Yeğeni Mahir’in mutabakatlı evlilik yaptığını yalanlayan amca, ‘Mahir kızı görünce aşık olduğunu bana söyledi. Sonra aldattığını öğrendiği için konuttan kovdu. Yetenekli, eşi ve kardeşi Umut’u köydeki meskende birlikte yakalamış.’
Amca İbrahim, Safiye’nin kendisine ‘Mahir, gencecik karısını askerlik yaşı gelmiş kardeşiyle yalnız bırakmasaydı’ dediğini de söyledi. ‘Umut ve Çiğdem, annesinin nezareti altında Mahir’i öldürdüler. Bu tez değil, bu türlü yaptılar. Lakin ispatlayamadık’ diye de ekledi.
Mahir’in kaybından yıllar sonra ağabeyi Mesut’un, gece tuvalete kalktığında yer yatağında küçük oğlu ve gelinini yan yana yatarken gördüğünden bahseden amcanın sözleri herkesi şoke etti:

Umut bu durumda kendisine ‘Ne oluyor?’ diye çıkışan babasına ‘Ne var, gelinine sahip çıkıyorum’ demiş.
“Safiye Yengemin bana anlattıklarına nazaran; Umut, berbat olay karşısında reaksiyon gösteren babasını itiyor. İtince, başını kapıdaki çiviye vuruyor. Çivi başına giriyor ve yere yığılıyor.”

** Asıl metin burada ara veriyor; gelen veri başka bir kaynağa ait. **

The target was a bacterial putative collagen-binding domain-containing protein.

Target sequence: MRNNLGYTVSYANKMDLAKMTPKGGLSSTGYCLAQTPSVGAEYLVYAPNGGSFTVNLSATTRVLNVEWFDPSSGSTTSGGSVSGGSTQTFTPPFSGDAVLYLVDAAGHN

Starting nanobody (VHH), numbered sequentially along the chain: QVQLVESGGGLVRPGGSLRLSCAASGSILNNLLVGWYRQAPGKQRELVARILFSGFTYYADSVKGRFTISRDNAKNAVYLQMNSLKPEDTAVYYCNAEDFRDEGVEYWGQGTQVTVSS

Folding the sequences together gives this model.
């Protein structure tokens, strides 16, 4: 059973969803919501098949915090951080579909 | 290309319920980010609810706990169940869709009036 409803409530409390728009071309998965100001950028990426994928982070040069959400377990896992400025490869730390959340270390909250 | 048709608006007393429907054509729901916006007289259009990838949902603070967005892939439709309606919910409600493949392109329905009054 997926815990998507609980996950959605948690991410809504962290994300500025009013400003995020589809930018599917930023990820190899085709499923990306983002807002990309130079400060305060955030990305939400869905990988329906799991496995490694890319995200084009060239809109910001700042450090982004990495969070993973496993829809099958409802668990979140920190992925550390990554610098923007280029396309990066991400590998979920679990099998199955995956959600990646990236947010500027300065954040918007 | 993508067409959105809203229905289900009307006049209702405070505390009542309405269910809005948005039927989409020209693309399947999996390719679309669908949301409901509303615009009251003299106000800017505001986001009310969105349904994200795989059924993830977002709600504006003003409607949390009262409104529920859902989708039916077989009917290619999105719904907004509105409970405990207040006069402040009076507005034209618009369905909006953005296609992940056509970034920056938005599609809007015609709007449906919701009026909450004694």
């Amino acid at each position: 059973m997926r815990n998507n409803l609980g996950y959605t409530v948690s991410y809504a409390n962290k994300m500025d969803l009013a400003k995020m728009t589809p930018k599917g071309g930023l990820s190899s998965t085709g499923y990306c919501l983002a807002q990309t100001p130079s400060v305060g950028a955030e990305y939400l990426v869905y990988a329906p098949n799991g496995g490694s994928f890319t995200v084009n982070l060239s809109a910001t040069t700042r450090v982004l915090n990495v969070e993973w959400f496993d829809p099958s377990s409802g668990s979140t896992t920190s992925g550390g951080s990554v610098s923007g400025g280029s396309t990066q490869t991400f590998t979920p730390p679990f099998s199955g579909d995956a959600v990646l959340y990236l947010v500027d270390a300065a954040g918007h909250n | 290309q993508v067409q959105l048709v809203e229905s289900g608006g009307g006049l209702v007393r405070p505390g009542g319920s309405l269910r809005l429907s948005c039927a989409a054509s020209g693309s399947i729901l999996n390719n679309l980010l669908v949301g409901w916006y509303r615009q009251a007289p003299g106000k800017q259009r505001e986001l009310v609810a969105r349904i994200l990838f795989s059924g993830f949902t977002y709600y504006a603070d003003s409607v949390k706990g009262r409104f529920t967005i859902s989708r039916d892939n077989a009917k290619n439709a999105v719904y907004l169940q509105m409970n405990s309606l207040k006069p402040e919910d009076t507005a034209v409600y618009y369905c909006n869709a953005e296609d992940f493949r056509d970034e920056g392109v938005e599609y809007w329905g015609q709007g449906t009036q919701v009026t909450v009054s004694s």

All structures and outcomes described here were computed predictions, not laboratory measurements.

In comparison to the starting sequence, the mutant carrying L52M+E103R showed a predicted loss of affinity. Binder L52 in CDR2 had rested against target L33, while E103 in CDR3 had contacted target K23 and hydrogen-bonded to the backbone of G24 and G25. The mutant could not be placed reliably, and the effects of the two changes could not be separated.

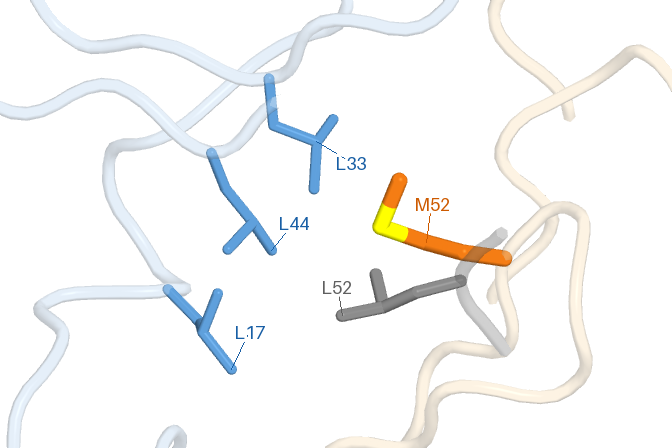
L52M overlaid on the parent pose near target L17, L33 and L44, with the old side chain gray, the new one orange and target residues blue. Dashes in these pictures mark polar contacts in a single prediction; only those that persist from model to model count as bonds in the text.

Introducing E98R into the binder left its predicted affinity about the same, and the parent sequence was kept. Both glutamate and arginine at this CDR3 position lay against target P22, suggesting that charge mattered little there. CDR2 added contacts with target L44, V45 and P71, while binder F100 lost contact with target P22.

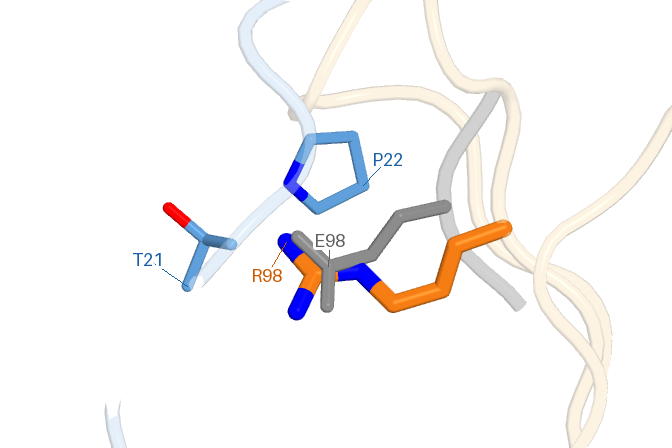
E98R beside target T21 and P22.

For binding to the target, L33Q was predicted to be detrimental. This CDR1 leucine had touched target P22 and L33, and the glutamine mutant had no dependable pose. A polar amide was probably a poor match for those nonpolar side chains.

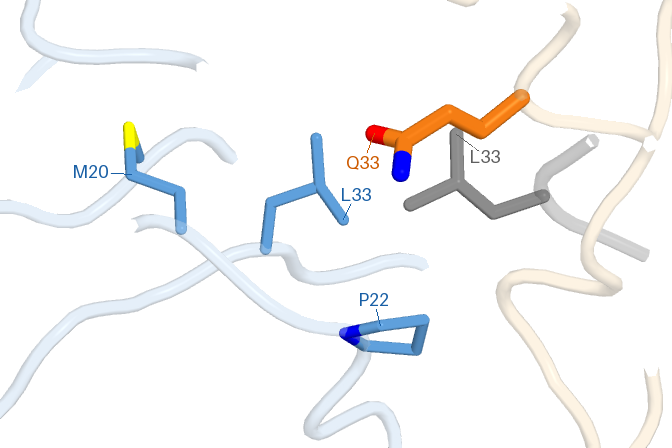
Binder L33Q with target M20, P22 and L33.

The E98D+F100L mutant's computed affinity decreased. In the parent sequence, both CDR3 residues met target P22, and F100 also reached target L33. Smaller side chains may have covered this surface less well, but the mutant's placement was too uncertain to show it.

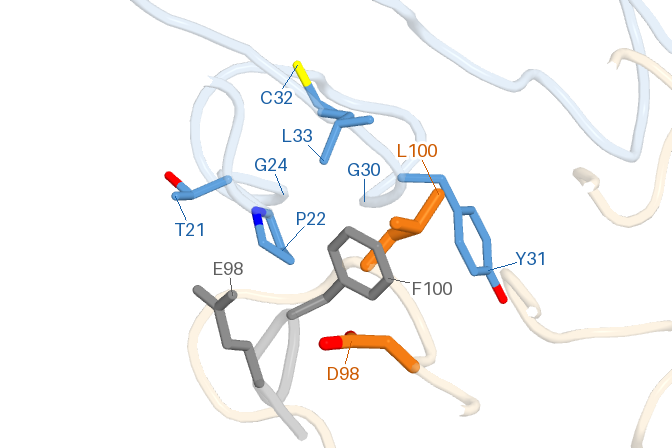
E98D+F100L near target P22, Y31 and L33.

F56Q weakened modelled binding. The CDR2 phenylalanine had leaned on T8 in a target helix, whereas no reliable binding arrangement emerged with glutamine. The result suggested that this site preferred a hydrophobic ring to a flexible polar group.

Safiye, Umut ve Çiğdem üçlüsü Mesut Bey ölünce polis ve jandarmaya haber vermemiş. Olay yerine yalnızca muhtar gitmiş. Aile üyeleri de muhtara ‘Düştü öldü’ demiş.

Aile Sıhhati Merkezi olay yerine gitmemiş. Doktor sadece muhtarla telefonda görüşüp olağan vefat tutanağı düzenlemiş. Bu bilgi de Adana Emniyet’i tarafından doğrulanmış.
Mahir’in kaybı araştırılırken, babası Mesut Ünlütaşkıran’ın cinayete kurban gittiği savı da büyük oranda netlik kazandı.